- TASK GOAL
Scan the records for lines with the word "oxidoreductase", and copy every such line.

- RECORDS SHOWN
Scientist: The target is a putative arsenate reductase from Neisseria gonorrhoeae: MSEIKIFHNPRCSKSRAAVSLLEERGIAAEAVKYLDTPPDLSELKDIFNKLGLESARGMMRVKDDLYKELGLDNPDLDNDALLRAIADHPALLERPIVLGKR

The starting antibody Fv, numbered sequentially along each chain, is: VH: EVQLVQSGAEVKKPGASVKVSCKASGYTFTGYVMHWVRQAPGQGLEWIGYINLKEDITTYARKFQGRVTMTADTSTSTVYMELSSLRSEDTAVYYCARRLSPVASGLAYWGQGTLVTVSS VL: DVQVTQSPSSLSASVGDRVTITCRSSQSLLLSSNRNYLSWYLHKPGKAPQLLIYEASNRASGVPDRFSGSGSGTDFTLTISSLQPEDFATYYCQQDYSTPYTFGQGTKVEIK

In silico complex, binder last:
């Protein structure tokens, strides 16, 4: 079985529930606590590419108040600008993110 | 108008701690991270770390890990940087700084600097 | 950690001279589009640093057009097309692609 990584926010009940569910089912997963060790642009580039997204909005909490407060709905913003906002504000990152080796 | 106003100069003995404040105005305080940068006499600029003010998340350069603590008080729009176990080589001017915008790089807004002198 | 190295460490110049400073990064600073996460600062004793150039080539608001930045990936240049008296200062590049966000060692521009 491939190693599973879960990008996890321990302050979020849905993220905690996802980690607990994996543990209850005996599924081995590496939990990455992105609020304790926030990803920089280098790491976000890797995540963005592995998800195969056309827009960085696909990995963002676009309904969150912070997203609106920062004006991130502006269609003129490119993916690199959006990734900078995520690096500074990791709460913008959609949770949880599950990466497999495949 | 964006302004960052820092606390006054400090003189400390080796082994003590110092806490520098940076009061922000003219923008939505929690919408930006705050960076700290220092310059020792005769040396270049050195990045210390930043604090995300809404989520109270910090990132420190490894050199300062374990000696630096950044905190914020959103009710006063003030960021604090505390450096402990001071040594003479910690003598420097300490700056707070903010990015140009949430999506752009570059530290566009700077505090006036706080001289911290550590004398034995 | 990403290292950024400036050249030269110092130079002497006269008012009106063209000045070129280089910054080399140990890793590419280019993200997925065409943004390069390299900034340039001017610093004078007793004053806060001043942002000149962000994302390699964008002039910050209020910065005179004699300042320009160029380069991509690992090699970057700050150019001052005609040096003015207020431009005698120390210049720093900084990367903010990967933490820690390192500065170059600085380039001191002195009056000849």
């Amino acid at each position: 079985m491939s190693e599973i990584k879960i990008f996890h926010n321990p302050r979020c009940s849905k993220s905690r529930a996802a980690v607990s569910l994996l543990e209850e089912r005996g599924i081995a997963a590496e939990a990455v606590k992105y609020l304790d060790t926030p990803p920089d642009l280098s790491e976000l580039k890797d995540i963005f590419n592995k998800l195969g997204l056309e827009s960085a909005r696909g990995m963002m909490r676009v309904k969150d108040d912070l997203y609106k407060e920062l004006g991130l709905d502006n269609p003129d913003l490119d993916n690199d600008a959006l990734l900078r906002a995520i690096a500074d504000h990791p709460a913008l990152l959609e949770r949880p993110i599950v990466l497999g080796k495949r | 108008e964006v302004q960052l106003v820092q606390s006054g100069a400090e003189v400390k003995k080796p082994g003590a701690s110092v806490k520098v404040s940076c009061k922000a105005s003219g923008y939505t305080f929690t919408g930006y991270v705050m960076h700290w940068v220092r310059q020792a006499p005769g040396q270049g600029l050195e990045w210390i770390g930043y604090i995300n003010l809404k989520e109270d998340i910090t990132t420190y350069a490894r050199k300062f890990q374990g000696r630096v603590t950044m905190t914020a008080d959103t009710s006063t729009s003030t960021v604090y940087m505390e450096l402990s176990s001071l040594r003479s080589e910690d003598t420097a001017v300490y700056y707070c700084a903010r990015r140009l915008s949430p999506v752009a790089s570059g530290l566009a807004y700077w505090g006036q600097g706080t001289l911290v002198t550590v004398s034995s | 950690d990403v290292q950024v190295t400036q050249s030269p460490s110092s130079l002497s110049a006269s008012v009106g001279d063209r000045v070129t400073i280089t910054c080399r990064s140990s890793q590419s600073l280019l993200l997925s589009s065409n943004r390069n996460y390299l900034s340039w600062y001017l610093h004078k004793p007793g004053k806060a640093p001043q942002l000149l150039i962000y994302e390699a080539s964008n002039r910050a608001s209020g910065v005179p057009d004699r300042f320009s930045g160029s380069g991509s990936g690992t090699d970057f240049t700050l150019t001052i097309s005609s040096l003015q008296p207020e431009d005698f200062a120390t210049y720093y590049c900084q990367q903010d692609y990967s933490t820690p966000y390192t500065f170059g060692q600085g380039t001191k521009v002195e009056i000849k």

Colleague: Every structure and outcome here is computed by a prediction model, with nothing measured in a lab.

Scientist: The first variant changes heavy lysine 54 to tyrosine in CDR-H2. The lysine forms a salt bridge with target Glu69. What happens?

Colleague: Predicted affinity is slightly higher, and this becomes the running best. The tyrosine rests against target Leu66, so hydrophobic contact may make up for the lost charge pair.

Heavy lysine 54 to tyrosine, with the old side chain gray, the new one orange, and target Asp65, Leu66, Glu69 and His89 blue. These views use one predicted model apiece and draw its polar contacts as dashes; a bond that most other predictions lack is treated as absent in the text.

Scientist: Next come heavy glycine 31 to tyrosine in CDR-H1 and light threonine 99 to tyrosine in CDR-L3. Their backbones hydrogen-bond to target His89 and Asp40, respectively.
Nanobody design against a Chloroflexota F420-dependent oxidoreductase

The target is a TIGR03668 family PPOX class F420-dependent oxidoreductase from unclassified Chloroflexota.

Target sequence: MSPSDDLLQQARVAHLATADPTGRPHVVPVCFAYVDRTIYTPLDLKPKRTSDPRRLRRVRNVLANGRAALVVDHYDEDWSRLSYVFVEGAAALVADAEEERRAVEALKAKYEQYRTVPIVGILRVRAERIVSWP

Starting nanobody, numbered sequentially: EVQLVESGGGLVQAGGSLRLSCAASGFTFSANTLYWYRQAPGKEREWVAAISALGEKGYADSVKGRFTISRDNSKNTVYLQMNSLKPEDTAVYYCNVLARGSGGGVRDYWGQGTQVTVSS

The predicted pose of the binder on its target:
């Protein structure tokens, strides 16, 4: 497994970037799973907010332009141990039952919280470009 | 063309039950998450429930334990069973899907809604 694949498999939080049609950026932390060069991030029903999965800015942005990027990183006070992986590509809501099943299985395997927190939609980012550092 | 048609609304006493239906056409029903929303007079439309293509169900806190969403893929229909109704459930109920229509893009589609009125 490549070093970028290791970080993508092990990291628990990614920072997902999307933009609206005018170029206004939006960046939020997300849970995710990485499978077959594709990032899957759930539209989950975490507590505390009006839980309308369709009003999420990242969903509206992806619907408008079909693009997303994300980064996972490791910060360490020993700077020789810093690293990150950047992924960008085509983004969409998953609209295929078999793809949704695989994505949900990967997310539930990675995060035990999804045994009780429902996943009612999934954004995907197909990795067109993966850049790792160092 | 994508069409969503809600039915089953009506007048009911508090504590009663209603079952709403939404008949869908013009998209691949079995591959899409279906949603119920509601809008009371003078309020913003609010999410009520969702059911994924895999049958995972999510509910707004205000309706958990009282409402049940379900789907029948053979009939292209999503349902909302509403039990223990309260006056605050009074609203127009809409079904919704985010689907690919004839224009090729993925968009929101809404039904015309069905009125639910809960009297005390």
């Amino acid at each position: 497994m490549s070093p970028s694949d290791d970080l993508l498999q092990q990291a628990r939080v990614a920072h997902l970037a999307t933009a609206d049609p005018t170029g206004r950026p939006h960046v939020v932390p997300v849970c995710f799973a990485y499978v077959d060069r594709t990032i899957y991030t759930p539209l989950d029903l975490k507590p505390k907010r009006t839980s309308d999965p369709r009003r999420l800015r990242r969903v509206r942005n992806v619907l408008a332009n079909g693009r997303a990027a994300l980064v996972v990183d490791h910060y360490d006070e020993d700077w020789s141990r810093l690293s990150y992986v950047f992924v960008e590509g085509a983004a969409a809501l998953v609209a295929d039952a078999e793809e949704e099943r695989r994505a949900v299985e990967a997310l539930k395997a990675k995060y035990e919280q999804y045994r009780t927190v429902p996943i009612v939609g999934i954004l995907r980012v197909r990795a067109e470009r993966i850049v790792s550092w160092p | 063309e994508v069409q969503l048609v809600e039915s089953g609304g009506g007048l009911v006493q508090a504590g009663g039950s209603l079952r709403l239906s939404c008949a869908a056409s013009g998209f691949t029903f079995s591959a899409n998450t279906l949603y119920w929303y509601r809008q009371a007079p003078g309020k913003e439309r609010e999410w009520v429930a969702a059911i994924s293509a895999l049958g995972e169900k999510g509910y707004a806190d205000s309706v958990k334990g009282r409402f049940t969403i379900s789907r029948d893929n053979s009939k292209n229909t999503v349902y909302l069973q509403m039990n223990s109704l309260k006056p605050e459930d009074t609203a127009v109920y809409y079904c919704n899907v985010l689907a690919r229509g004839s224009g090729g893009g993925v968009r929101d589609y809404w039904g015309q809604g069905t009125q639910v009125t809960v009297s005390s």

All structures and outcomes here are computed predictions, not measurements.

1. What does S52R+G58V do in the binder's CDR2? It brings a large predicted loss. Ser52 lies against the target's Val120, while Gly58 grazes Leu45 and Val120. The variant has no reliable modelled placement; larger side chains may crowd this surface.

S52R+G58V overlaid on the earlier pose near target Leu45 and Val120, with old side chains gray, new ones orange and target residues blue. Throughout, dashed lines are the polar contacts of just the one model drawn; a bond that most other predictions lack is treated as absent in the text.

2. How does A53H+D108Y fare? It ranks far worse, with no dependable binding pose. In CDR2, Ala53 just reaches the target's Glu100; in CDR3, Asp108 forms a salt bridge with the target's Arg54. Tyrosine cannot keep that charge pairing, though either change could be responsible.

- FINISHED EXERCISE
Nanobody design against a Chloroflexota F420-dependent oxidoreductase
The target is a TIGR03668 family PPOX class F420-dependent oxidoreductase from unclassified Chloroflexota.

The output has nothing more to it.